* What is expected
In the records below, the relevant part opens with the line containing "The starting design" and closes with the line containing "F99V is overlaid"; print that part exactly and only, without its pictures.

* Entries taken from a collection
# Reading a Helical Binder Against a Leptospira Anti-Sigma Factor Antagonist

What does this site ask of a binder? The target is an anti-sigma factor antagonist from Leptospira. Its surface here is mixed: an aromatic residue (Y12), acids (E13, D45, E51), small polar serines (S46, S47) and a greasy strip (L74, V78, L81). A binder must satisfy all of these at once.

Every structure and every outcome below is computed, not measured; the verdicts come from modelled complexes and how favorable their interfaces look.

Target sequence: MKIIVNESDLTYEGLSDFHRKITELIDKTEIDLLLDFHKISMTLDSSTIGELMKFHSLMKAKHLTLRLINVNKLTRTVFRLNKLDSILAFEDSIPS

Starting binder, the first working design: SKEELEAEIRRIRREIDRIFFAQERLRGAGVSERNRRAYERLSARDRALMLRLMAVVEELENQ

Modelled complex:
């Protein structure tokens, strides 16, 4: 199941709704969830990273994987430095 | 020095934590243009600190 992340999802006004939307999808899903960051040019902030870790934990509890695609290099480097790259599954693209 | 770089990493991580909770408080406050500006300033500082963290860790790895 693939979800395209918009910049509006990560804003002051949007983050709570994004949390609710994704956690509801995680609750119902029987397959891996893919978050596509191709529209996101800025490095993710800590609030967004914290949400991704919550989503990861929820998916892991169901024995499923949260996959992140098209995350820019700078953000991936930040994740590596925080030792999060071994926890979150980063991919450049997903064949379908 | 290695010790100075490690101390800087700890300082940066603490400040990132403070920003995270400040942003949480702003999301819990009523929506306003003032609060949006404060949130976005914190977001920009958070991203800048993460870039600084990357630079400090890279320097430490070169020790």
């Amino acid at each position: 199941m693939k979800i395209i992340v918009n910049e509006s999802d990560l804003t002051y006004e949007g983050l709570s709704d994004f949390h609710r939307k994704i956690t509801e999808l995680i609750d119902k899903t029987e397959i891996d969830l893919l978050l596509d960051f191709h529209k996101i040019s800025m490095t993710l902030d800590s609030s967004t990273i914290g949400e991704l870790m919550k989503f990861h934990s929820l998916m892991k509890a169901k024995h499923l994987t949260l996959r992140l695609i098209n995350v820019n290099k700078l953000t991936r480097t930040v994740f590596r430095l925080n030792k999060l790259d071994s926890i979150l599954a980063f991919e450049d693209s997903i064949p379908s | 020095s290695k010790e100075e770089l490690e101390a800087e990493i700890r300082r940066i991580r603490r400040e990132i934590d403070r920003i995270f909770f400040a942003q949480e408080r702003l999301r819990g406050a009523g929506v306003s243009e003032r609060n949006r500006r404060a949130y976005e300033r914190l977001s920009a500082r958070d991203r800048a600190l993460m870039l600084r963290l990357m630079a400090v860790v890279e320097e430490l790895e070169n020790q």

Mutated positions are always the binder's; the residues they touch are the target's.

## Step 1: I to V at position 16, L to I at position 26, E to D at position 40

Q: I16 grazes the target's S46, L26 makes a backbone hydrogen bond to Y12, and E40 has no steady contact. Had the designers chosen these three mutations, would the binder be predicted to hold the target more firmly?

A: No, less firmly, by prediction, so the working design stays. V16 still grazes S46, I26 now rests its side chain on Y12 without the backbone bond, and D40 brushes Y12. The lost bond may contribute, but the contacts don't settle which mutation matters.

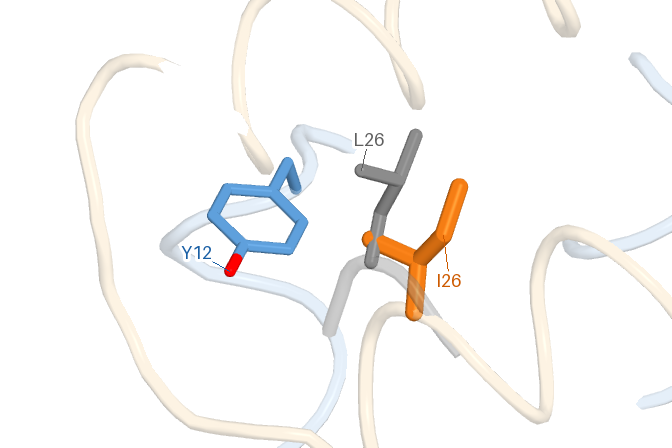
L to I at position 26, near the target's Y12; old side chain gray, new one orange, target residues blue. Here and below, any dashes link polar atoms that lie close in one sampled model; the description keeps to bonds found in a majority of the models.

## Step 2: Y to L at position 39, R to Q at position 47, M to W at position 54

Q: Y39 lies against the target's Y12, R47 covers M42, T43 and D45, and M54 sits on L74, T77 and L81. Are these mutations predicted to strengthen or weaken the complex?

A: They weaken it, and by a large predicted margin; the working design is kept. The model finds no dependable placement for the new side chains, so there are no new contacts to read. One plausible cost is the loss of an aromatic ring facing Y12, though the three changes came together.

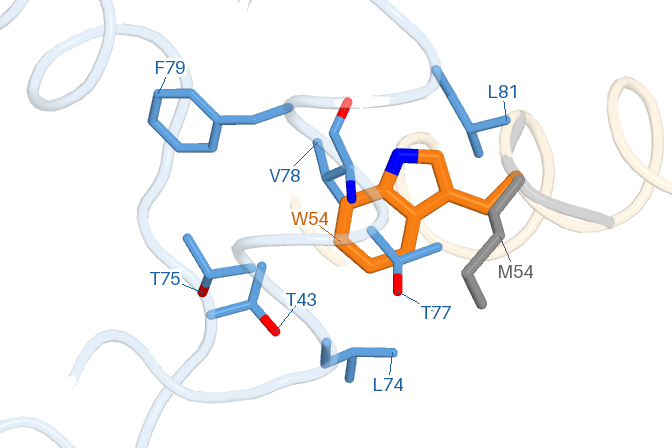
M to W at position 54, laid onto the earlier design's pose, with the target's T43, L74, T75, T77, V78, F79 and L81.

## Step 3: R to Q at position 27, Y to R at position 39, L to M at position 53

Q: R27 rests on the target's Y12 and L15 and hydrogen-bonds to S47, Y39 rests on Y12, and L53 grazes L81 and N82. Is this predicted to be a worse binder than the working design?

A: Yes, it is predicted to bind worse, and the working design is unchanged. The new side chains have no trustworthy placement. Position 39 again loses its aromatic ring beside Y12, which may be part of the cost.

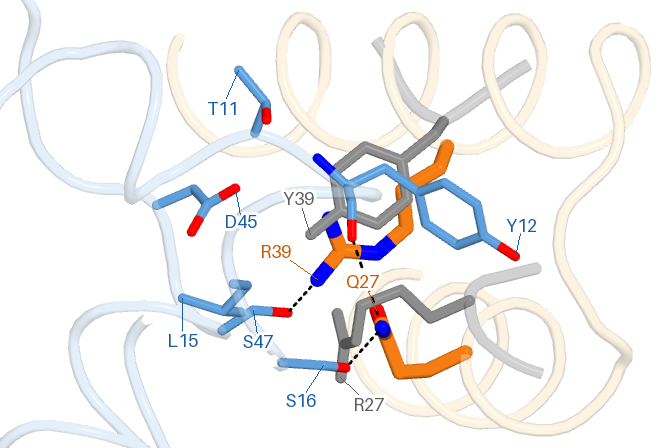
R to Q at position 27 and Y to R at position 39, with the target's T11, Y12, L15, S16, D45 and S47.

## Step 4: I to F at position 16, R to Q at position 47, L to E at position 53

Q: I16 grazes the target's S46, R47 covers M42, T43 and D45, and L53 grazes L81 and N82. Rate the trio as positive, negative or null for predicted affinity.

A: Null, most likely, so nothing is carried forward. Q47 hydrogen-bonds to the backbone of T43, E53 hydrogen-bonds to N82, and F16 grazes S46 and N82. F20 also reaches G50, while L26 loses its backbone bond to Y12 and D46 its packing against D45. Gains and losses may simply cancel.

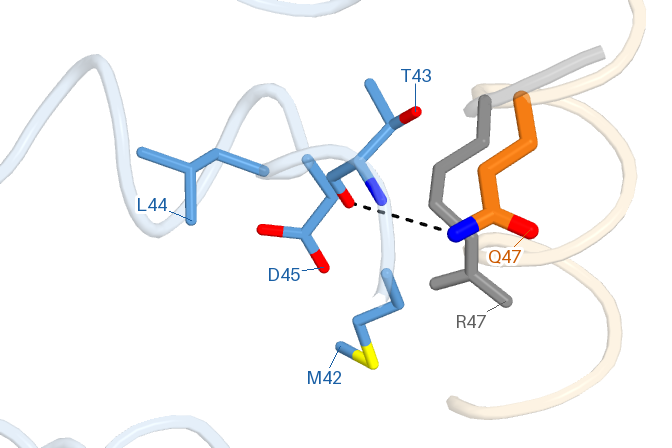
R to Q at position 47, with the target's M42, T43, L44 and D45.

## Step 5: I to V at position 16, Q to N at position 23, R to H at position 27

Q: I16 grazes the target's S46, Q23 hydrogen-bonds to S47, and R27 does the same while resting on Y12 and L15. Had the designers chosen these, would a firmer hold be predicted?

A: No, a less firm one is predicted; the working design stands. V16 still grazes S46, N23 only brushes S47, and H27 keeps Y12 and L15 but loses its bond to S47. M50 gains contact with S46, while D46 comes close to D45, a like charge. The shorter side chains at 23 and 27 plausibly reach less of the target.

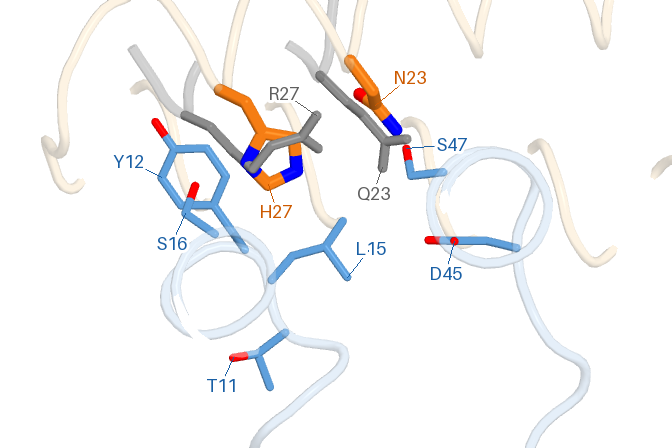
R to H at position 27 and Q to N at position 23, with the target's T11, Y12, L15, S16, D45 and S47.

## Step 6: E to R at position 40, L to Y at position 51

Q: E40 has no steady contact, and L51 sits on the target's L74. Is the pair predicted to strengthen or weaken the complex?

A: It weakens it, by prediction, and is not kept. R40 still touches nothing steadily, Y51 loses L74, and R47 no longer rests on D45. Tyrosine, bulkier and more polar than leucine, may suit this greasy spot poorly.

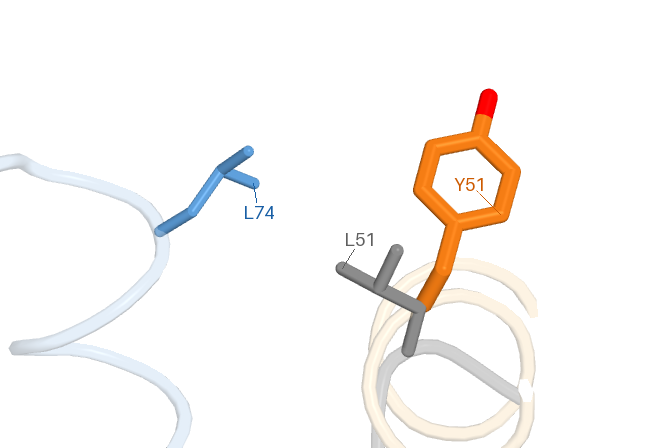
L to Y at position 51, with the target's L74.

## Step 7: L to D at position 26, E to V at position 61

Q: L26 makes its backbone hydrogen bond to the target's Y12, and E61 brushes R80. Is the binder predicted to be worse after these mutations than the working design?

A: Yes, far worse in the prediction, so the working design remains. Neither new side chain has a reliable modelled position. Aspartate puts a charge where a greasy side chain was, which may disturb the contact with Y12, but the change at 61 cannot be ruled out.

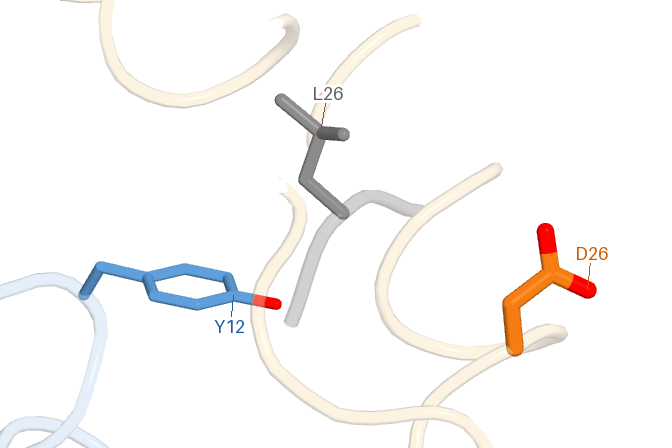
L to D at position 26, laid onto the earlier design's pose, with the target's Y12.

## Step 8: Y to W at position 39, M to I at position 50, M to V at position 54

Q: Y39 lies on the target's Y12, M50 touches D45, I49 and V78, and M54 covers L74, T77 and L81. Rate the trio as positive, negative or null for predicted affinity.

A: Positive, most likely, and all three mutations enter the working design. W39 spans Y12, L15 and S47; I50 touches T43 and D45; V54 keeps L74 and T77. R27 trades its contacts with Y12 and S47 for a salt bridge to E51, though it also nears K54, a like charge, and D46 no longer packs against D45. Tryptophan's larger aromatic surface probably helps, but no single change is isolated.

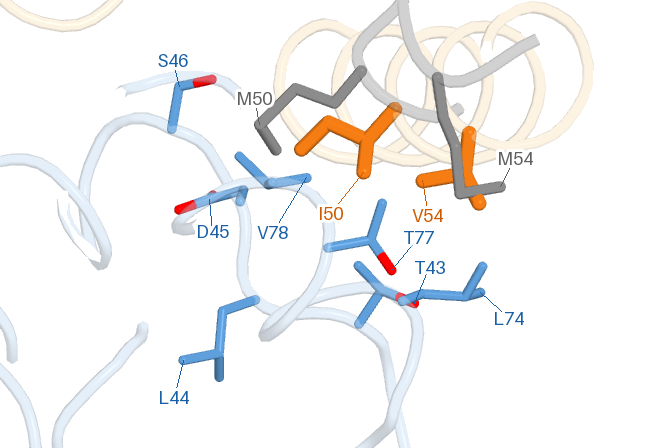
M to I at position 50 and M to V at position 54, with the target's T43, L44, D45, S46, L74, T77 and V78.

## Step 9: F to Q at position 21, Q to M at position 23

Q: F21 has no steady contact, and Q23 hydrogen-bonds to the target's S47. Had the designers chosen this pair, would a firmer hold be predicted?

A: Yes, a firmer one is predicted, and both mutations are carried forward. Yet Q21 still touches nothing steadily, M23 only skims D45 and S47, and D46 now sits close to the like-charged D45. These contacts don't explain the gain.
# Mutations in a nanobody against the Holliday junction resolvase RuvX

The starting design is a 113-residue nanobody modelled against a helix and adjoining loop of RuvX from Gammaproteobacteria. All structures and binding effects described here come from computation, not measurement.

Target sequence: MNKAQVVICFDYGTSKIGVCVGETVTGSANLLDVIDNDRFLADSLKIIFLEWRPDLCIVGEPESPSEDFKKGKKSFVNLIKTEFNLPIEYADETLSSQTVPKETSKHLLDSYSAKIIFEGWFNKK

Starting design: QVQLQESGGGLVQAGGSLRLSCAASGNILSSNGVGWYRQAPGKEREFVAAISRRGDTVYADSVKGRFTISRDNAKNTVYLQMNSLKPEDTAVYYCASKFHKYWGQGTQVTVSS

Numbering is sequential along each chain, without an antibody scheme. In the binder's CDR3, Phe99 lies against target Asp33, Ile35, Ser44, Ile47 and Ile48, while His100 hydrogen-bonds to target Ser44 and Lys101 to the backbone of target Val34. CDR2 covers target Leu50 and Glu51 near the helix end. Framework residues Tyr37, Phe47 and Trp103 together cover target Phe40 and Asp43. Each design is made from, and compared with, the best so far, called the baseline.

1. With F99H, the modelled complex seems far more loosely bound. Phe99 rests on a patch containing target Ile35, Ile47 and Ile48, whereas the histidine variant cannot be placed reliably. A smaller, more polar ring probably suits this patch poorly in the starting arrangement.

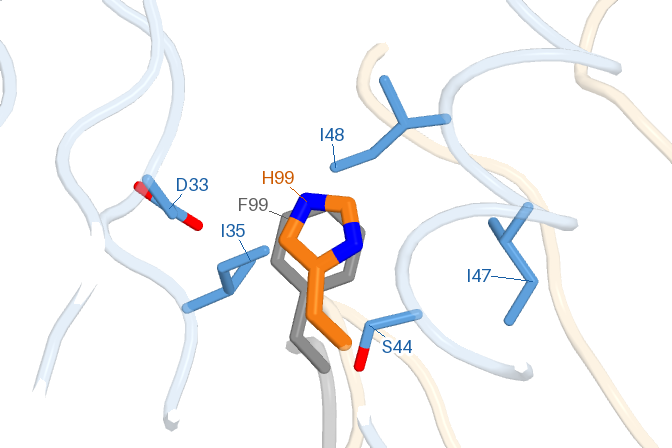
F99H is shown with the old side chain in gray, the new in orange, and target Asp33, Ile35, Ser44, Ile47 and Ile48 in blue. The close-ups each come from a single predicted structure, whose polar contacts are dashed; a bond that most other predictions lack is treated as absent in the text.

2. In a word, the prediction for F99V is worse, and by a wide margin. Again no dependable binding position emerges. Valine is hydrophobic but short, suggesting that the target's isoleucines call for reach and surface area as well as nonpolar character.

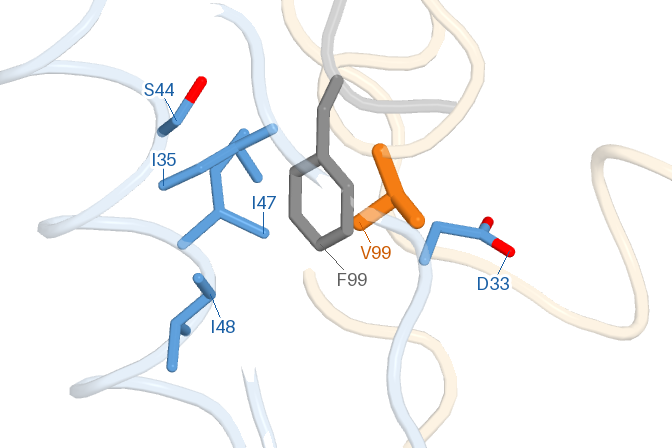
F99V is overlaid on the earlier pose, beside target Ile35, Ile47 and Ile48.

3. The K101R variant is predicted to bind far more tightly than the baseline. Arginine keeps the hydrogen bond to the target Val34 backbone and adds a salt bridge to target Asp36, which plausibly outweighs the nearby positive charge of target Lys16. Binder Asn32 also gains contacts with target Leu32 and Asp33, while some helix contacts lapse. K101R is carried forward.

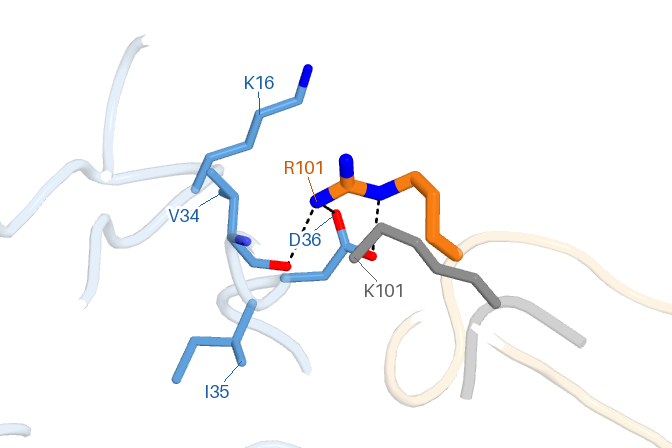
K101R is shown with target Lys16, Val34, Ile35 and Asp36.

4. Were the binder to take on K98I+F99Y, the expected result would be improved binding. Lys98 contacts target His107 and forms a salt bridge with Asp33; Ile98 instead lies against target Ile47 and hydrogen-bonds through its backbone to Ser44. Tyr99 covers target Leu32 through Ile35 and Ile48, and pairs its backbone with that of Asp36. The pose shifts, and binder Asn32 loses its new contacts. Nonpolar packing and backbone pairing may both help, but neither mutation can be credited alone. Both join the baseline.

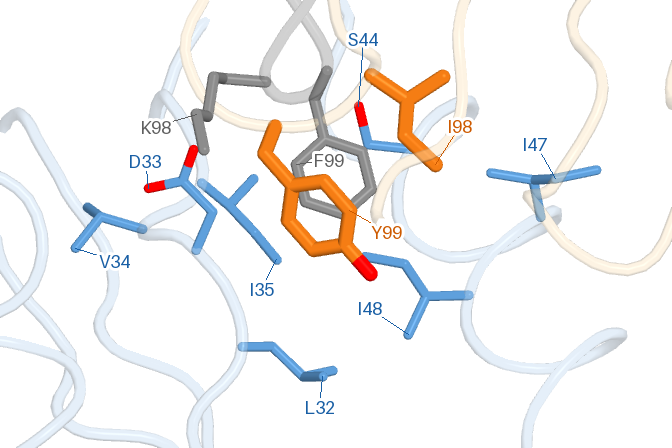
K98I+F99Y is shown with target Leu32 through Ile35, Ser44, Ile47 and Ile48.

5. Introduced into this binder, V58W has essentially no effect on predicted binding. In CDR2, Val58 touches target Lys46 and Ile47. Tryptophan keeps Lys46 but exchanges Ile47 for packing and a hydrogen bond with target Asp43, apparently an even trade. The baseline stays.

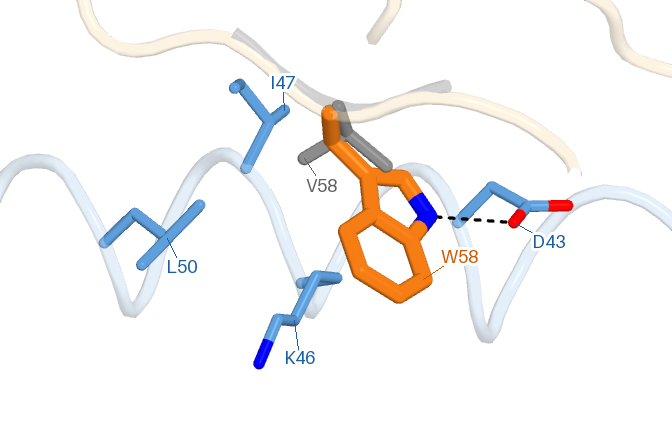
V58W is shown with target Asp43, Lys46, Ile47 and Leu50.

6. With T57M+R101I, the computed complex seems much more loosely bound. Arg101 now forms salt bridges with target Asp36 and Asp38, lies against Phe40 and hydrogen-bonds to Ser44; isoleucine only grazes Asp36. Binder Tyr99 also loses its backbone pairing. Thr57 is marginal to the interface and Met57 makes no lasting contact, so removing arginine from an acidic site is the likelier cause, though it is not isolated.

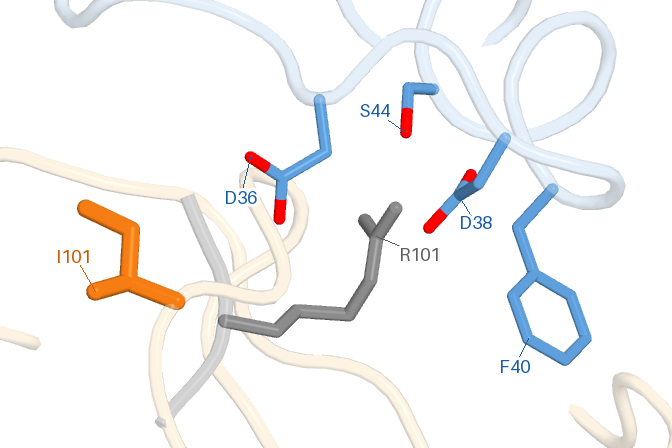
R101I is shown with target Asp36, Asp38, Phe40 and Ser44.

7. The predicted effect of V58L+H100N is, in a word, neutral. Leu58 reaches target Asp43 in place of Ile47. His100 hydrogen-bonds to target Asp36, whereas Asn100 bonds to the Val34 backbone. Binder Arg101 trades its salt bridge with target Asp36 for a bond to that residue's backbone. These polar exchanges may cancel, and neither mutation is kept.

* Solution to this task
The starting design is a 113-residue nanobody modelled against a helix and adjoining loop of RuvX from Gammaproteobacteria. All structures and binding effects described here come from computation, not measurement.

Target sequence: MNKAQVVICFDYGTSKIGVCVGETVTGSANLLDVIDNDRFLADSLKIIFLEWRPDLCIVGEPESPSEDFKKGKKSFVNLIKTEFNLPIEYADETLSSQTVPKETSKHLLDSYSAKIIFEGWFNKK

Starting design: QVQLQESGGGLVQAGGSLRLSCAASGNILSSNGVGWYRQAPGKEREFVAAISRRGDTVYADSVKGRFTISRDNAKNTVYLQMNSLKPEDTAVYYCASKFHKYWGQGTQVTVSS

Numbering is sequential along each chain, without an antibody scheme. In the binder's CDR3, Phe99 lies against target Asp33, Ile35, Ser44, Ile47 and Ile48, while His100 hydrogen-bonds to target Ser44 and Lys101 to the backbone of target Val34. CDR2 covers target Leu50 and Glu51 near the helix end. Framework residues Tyr37, Phe47 and Trp103 together cover target Phe40 and Asp43. Each design is made from, and compared with, the best so far, called the baseline.

1. With F99H, the modelled complex seems far more loosely bound. Phe99 rests on a patch containing target Ile35, Ile47 and Ile48, whereas the histidine variant cannot be placed reliably. A smaller, more polar ring probably suits this patch poorly in the starting arrangement.

F99H is shown with the old side chain in gray, the new in orange, and target Asp33, Ile35, Ser44, Ile47 and Ile48 in blue. The close-ups each come from a single predicted structure, whose polar contacts are dashed; a bond that most other predictions lack is treated as absent in the text.

2. In a word, the prediction for F99V is worse, and by a wide margin. Again no dependable binding position emerges. Valine is hydrophobic but short, suggesting that the target's isoleucines call for reach and surface area as well as nonpolar character.

F99V is overlaid on the earlier pose, beside target Ile35, Ile47 and Ile48.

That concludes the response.